Magnetic Domain Modulation in van der Waals Material Fe3GaTe2 via External Magnetic Fields

Microscopic spin-textures in two-dimensional van der Waals ferromagnets, particularly Fe₃GaTe₂ (FGaT), offer strong potential for spintronic applications due to their high Curie temperature, stable perpendicular magnetic anisotropy, and the critical importance of controllable magnetic properties. In nm- and µm-thick FGaT flakes, magnetic domains transition from stripe to bubble and complex configurations during field cooling (FC). The domain size increases with the strength of the applied magnetic field during FC, and the resulting bubble and complex domain states remain stable above 2000 Oe at room temperature, indicating a robust spin texture. The application of external magnetic fields either enlarges or reduces the bubble domains, depending on the direction of the field. Hexagonal ordering of magnetic bubbles can be achieved via field-induced splitting and shaping mechanisms.
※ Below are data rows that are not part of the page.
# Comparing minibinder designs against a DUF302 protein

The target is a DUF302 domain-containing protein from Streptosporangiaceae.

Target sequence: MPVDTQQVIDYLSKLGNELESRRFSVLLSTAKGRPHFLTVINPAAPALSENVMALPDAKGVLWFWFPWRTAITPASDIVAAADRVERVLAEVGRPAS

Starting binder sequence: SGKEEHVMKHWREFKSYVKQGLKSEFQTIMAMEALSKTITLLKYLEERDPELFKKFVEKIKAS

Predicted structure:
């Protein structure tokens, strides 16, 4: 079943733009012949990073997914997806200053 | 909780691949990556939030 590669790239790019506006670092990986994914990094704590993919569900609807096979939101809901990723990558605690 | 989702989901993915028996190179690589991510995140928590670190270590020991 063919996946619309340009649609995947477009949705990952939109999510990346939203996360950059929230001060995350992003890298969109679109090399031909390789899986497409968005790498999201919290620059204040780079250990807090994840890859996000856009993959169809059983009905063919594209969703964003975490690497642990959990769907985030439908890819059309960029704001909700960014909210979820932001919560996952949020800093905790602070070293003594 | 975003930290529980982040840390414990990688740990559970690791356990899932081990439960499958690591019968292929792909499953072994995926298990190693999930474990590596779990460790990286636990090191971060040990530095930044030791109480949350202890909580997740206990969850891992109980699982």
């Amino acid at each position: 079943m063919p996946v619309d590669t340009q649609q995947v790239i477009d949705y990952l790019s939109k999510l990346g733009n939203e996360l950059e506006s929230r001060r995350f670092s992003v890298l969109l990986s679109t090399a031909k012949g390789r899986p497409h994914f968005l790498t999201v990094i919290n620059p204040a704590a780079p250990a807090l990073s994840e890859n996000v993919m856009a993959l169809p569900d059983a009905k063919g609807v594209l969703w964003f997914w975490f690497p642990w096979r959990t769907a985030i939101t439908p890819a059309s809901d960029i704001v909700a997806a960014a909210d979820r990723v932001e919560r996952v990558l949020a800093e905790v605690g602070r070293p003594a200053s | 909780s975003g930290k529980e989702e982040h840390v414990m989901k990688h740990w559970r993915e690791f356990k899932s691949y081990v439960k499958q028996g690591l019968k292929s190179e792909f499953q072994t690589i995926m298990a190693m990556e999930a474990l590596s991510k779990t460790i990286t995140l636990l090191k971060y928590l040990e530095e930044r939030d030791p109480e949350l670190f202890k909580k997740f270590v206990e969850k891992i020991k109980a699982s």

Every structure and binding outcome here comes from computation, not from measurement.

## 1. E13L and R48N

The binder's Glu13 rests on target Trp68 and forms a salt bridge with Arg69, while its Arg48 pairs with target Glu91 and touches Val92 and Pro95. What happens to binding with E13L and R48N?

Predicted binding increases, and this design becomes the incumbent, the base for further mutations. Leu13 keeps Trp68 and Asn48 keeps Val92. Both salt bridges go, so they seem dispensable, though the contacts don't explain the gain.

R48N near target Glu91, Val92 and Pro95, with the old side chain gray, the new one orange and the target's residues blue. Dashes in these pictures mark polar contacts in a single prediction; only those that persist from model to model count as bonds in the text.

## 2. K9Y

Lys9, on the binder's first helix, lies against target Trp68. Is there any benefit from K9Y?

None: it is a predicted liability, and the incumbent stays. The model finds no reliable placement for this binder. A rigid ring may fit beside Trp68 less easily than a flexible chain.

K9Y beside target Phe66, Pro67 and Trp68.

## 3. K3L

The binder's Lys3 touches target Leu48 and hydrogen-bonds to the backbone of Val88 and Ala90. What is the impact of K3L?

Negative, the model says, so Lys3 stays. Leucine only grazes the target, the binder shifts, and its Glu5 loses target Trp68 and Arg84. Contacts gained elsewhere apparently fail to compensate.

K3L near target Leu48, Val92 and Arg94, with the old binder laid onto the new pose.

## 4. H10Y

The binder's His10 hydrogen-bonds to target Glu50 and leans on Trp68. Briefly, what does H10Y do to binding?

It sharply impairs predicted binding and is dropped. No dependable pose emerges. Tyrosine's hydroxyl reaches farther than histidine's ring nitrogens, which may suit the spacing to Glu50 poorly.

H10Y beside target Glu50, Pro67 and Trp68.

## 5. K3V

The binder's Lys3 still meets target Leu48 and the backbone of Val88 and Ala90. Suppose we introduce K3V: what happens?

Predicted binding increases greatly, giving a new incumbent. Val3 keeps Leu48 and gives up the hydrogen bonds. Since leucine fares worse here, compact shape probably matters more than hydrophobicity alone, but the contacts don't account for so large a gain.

Furthermore, domain elimination and merging phenomena are observed. The experimentally observed field-driven domain evolution aligns well with simulation results, which also reveal size- and time-dependent dynamics. These findings provide critical insights into the field-tunable magnetic behavior of FGaT and highlight its potential in spintronic applications, particularly for domain manipulation and corresponding spin transport properties.